Lpmarena.com, Peristiwa 65 merupakan sejarah kelam Orde Baru (Orba) yang menyisakan beberapa warisan, salah satunya adalah ketakutan. Ketakutan-ketakutan tersebut diimajinasikan dan dikonsumsi oleh generasi setelahnya. Seiring berjalannya waktu, munculah sebuah kesadaran bahwa ketakutan-ketakutan tersebut harus dilawan.
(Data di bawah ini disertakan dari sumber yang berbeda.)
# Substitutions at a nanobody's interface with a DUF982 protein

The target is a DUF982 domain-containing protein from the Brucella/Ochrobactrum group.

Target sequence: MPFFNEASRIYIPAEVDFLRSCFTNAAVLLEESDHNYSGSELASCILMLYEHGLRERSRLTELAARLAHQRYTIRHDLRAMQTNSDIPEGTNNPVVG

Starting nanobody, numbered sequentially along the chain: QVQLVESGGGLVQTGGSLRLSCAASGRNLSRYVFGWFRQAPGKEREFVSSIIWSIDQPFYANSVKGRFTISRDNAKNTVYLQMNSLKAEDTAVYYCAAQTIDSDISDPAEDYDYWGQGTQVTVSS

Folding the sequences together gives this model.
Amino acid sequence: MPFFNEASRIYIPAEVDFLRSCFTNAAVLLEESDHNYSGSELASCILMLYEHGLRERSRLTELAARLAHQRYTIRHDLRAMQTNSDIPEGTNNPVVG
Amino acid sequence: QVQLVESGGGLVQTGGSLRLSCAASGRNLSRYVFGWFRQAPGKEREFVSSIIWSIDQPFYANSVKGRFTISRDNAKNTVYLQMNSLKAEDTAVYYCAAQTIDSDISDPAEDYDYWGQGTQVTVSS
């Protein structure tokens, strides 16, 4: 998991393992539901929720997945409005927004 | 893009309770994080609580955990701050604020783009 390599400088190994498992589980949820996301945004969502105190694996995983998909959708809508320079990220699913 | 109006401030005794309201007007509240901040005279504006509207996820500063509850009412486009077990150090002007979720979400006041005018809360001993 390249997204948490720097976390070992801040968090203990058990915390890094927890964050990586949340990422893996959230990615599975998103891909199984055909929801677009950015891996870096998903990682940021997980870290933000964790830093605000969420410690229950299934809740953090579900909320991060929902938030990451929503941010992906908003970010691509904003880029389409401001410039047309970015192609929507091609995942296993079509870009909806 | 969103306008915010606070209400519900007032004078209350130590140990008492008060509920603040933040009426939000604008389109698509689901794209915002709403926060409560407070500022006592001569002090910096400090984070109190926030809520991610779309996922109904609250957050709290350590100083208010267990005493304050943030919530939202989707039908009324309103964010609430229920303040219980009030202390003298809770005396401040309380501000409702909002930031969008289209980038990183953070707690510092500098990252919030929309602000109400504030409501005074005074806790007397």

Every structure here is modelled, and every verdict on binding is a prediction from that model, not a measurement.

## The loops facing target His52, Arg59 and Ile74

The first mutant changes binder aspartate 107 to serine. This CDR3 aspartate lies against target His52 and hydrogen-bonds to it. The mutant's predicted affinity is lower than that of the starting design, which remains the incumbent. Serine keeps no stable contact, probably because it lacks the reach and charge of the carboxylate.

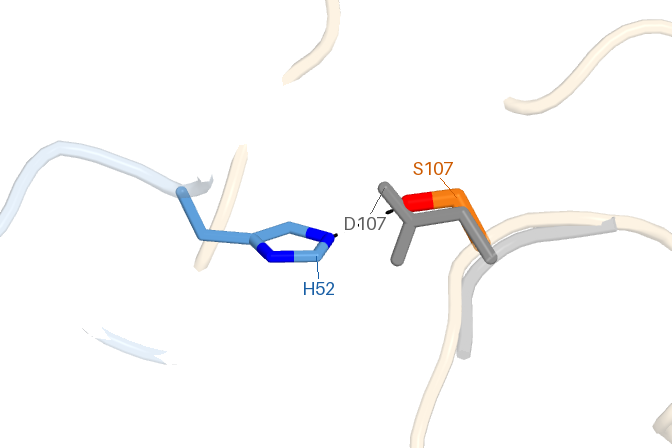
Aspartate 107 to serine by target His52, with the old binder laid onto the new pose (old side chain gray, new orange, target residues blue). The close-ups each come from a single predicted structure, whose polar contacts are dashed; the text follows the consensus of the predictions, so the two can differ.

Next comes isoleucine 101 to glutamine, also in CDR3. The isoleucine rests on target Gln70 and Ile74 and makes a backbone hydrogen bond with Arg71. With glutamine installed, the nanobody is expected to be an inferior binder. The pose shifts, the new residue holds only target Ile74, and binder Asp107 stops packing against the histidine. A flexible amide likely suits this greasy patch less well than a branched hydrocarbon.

Hal inilah yang dipaparkan oleh Dirjen Kebudayaan RI Hilmar Farid dalam bedah buku Memoar Pulau Buru karya korban pengasingan Pulau Buru, Hersri Setiawan. Mengambil tema “Memoar Pulau Buru: Sejarah Kemanusiaan dan Melacak Pengetahuan bagi Generasi Muda”, dikskusi dilaksanakan di Ruang Seminar Timur Fisipol UGM, Minggu (11/03).
Dalam sambutannya Hilmar mengungkapkan bahwa penerbitan dan bedah buku Hersri merupakan bentuk gerakan yang menerobos ketakutan-ketakutan yang diciptakan Orba. “Ini adalah kontribusi untuk mengikis ketakutan-ketakutan itu,” ungkapnya.
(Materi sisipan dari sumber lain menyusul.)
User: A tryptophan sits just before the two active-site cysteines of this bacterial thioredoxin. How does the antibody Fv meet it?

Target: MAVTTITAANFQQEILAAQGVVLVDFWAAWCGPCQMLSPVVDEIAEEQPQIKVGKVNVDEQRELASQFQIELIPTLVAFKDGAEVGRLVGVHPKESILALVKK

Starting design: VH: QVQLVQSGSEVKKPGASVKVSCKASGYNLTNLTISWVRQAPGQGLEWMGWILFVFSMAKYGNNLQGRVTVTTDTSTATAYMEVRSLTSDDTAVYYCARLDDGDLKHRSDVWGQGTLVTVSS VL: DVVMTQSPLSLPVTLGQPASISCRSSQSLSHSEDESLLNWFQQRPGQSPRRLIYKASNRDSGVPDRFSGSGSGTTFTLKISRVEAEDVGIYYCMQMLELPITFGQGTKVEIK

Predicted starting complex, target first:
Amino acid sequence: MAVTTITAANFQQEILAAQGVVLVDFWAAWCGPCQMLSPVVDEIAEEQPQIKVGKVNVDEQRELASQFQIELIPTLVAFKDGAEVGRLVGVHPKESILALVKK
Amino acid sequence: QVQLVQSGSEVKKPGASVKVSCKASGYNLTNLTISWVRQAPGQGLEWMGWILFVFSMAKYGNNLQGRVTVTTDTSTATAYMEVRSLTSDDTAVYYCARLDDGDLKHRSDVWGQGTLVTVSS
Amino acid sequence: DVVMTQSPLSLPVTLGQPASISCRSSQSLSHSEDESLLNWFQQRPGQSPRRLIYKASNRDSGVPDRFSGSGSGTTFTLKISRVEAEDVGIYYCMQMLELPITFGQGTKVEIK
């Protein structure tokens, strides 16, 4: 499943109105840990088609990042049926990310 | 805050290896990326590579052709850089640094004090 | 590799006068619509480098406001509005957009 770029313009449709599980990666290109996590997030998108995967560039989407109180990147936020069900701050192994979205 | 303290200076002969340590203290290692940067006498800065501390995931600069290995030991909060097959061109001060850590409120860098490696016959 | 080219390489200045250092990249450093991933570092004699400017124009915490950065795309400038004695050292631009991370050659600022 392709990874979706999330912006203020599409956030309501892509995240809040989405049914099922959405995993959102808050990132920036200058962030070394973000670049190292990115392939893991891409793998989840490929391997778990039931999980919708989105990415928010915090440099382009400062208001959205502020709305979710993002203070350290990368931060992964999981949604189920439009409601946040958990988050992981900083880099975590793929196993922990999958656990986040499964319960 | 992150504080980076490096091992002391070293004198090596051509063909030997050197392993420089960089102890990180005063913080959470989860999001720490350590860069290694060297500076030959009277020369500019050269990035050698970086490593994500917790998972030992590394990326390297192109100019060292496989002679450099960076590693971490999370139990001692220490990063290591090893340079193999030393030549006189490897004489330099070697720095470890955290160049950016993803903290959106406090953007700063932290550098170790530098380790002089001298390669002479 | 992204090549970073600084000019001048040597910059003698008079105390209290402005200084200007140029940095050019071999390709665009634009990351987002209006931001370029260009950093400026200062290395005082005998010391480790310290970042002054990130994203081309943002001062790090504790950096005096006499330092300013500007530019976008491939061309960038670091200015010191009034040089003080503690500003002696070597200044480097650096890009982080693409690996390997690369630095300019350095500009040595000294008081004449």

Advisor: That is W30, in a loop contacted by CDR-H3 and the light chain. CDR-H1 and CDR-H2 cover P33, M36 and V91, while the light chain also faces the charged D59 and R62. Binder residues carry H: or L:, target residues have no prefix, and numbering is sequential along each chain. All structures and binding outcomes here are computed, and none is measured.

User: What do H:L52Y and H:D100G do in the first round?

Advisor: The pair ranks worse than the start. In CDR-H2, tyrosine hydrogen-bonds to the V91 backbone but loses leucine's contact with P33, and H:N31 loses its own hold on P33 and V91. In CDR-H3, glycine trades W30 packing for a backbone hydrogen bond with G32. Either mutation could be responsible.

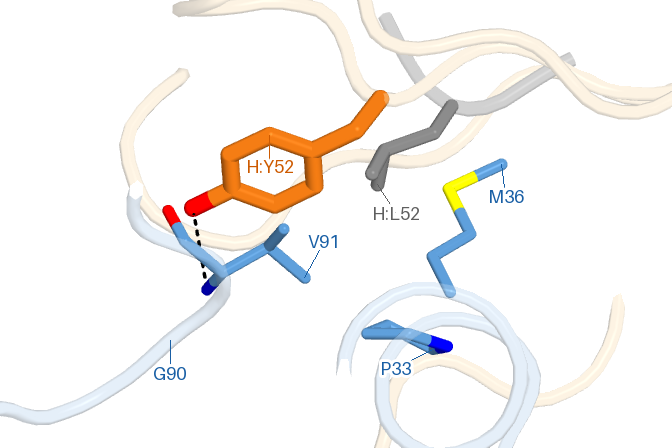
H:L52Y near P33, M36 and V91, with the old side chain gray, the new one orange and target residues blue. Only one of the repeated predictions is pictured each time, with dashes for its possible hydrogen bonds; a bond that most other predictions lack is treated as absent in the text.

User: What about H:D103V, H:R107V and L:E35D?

Hal ini senada dengan yang diungkapkan Arie Sujito selaku moderator. Ia mengatakan untuk mendiskusikan hal semacam ini termasuk hal yang mahal dalam sebuah gerakan. “Termasuk mendiskusikan pembuangan di Pulau Buru,” tambah dosen Sosiologi Fisipol UGM tersebut.
Roichatul sebagai pembicara juga mengungkapkan Pulau Buru menjadi salah satu lokus kajian pelanggaran HAM kasus 65. Sampai saat ini jumlah total korban di Pulau Buru masih belum jelas. Kejahatan tersebut memang dilakukan secara sistematis. Juga mendapatkan legalitas dari pimpinan negara yakni Soeharto dengan ditemukannya surat-surat perintah untuk melakukan kejahatan 65. “Seluruh pucuk pimpinan yang berperan sudah meninggal, kita kehilangan waktu,” tambah komisioner HAM tersebut.